Humans alone are not creatures of intention.  They are creatures of reaction/response.  Human beings produce and emit intention.  Why don't we let our intention pave the way for our future, rather than reacting to what is laid out for us?


The 1990s were pronounced by President George H.W. Bush to be "The Decade of the Brain."  Funding for neuroscience shot up and research began in earnest on the "3-pound mass of interwoven nerve cells that controls our activity."  Most neuroscientists believed at the time that "the mind is a set of operations carried out by the brain, much as walking is a set of operations carried out by the legs ..." (Eric Kandel, Nobel Laureate).   But is that true?

The electric brainLet's take a look at neurons and synapses -- the super-highways of biochemistry ...  There are approximately 100 billion neurons in a human brain, the same as the number of stars in the Milky Way.  Neurons form tendrils that result in a humming network of amino-acid filled fibers that connect to other tendrils attached to more neurons.  Synapses are the gaps between neurons, across which information travels.  There are some 500 trillion synapses, putting the number of possible circuits in the range of 10 followed by a million zeros.  And that's just in one of us.  Are we walking wonders or not?

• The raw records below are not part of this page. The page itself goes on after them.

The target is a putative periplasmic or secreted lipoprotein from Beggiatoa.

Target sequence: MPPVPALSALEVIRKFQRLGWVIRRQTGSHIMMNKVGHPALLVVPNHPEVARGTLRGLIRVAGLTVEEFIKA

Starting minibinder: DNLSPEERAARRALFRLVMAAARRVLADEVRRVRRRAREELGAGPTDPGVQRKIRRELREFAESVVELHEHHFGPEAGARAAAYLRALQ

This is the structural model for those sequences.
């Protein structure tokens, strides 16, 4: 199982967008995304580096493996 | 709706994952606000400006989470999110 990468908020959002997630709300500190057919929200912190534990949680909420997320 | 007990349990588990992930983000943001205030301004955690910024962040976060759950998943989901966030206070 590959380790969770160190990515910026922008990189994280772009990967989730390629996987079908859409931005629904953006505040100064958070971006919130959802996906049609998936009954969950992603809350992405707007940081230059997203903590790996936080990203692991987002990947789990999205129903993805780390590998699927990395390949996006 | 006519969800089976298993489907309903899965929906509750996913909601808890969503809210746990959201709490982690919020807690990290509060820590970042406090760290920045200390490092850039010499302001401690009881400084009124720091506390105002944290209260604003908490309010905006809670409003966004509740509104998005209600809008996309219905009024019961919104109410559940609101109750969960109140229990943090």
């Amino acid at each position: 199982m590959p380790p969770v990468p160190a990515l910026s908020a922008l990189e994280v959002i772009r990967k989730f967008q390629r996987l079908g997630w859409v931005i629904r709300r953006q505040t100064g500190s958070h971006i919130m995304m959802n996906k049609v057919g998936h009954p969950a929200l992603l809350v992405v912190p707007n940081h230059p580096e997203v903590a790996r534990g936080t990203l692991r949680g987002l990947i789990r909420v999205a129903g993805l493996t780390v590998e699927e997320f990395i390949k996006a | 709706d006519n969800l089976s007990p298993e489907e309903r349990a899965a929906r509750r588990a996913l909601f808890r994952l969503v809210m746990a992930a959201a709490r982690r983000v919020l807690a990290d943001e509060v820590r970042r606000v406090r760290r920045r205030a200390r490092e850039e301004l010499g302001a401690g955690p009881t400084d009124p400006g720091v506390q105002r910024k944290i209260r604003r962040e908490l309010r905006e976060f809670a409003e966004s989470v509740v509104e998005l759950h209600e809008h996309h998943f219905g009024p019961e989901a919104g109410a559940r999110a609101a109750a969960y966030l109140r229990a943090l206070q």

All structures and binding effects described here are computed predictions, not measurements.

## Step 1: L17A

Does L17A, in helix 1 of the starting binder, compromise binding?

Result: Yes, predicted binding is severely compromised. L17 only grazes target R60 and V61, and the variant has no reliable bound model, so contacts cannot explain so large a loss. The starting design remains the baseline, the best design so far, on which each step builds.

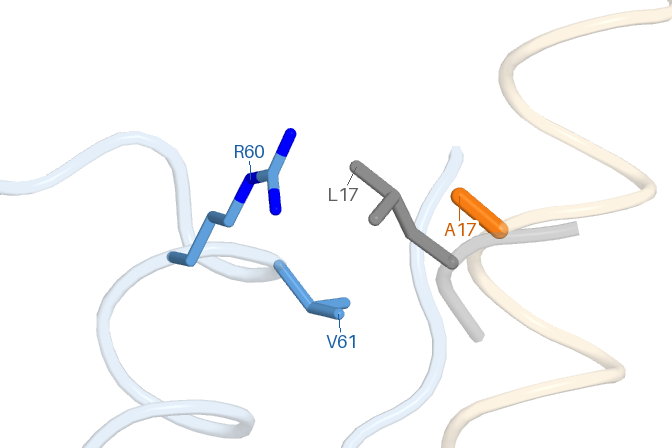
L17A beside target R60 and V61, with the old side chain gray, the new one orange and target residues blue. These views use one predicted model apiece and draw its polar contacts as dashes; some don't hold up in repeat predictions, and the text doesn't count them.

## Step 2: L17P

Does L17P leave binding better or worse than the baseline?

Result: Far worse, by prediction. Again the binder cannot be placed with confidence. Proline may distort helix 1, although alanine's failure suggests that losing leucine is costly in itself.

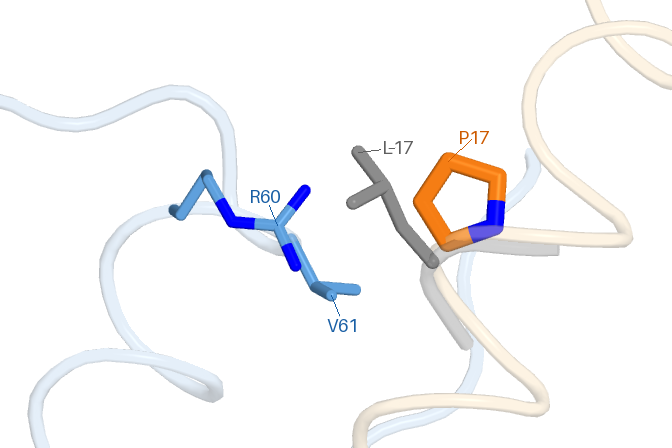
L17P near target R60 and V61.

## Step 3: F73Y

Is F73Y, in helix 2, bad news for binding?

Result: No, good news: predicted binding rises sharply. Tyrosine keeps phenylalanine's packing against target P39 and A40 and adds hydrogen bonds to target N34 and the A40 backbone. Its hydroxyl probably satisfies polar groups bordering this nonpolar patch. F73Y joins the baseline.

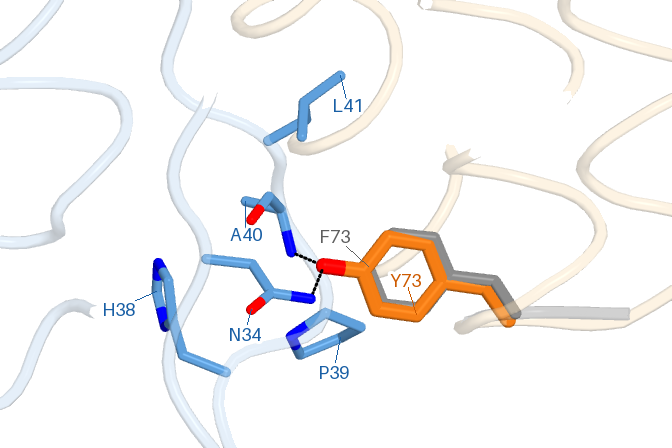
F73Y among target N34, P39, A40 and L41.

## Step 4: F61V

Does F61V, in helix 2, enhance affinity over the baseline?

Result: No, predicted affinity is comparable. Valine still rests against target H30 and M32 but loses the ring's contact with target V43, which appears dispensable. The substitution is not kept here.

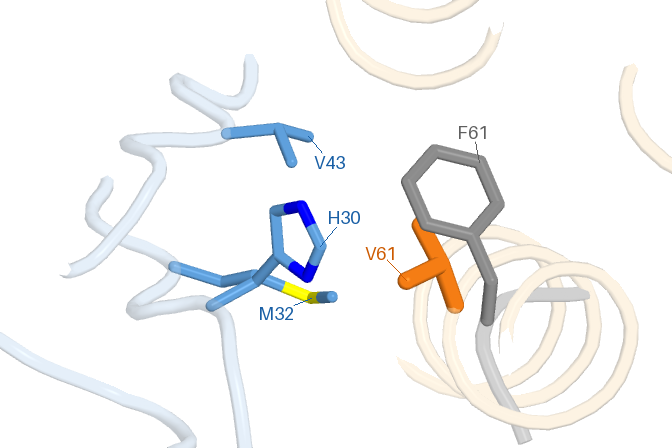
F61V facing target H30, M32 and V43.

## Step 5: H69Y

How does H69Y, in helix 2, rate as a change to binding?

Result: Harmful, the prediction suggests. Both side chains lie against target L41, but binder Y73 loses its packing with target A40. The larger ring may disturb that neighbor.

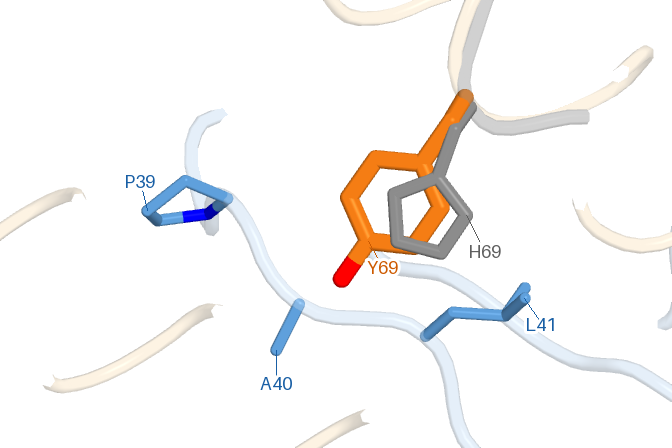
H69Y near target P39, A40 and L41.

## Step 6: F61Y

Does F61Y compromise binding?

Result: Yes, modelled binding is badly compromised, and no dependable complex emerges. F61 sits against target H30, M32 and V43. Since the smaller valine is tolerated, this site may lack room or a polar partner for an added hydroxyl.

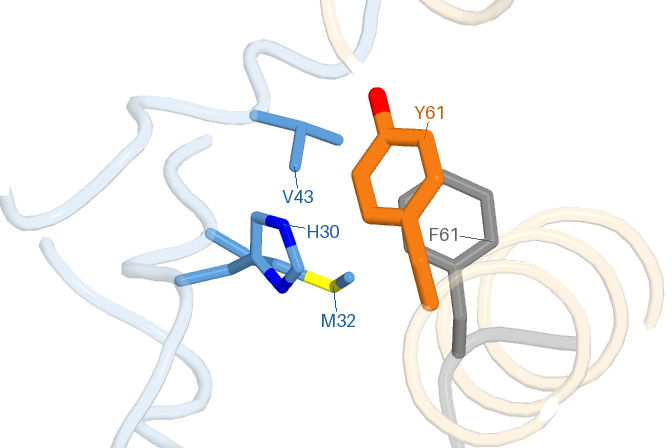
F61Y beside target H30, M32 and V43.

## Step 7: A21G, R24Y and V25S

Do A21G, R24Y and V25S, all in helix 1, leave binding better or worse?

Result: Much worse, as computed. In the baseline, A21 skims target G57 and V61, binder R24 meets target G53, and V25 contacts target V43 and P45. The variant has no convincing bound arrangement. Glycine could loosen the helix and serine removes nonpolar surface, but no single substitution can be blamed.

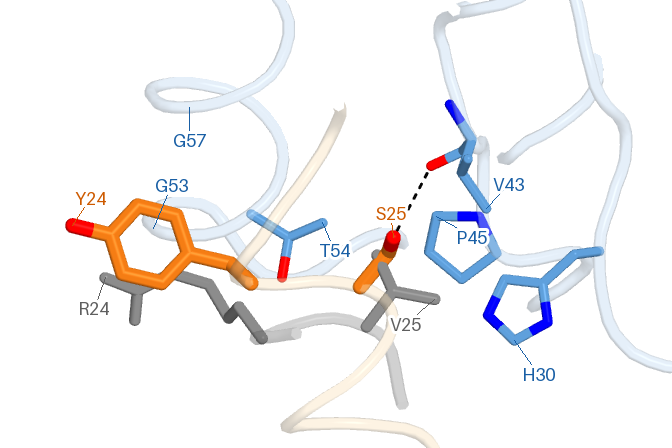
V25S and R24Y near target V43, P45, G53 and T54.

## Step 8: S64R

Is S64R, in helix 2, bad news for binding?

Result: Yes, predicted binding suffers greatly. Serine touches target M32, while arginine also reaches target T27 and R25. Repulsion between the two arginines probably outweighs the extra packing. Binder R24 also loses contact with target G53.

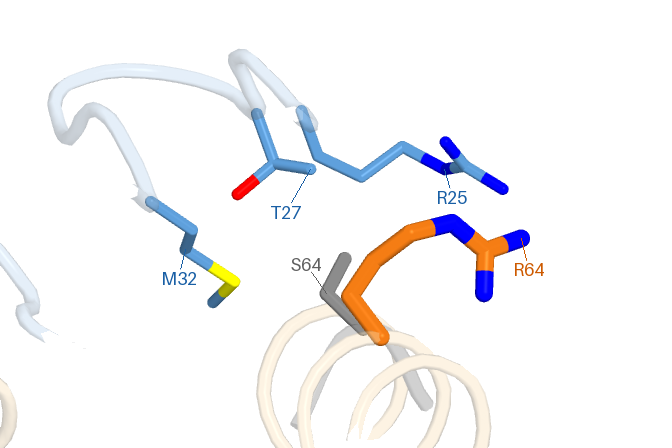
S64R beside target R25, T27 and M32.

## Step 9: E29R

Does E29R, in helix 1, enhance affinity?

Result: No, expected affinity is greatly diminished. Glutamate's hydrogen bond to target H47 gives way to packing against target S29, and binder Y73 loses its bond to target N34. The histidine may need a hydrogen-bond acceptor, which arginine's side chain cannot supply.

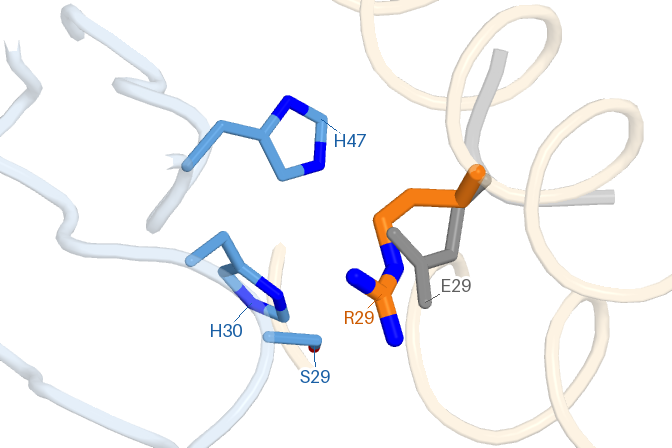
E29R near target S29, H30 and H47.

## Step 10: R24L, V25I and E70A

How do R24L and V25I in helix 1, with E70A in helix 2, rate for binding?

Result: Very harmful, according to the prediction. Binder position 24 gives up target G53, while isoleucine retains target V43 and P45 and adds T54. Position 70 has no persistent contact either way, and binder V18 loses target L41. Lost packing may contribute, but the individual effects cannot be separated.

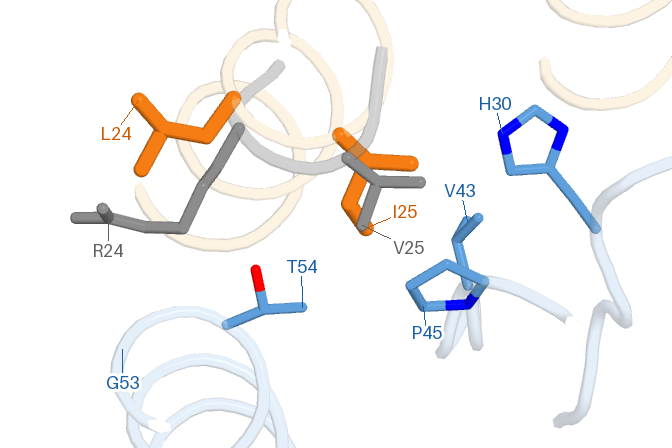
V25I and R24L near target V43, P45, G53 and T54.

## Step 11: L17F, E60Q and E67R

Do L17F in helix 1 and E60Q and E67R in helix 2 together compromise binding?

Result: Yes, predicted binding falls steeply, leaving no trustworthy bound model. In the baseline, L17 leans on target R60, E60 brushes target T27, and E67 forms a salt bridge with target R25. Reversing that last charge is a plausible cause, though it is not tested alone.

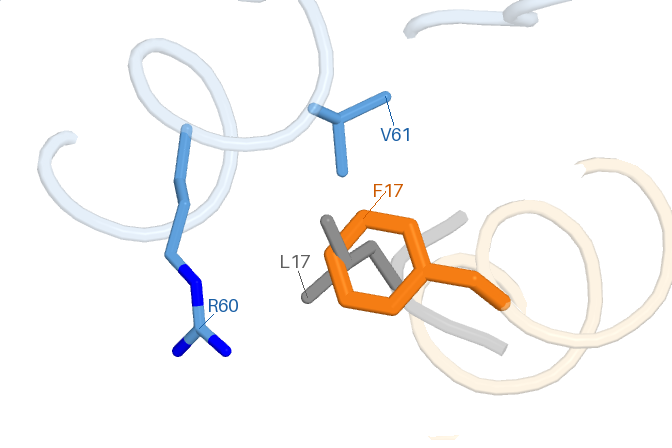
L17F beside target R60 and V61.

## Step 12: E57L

Yet molecular biology would like more than anything to end the discussion of body/mind and brain/mind.  It's all just biology, chemistry and physics -- and by 2050 we'll know what there is to know.  It's all neurochemicals -- everything.  But although brains as machines may be the same (neurons and synapses), the YOU in each brain is clearly different.  What's it made of?  Each of us has experiences, which form the stuff of our story and our memories ... and our interpretation of these stories and memories may be said to be the basis of our personality.

Even leading neuroscientists allow that the brain is "a creature of habit" with "natural intentionality."  It issues and labels corrections, sensory experiences, difference and memories.  Its left hemisphere analyzes while its right hemisphere interprets.  It explains and narrates when it cannot identify by the obvious alone.  Our narrative impulse is so strong that it doesn't even stop during sleep, which is what underlies the fanciful leaps we make during and from the fragmented stuff in our dreams.  (Why are dreams so weird?  The brain tries to connect bits and pieces with its natural story-making department.)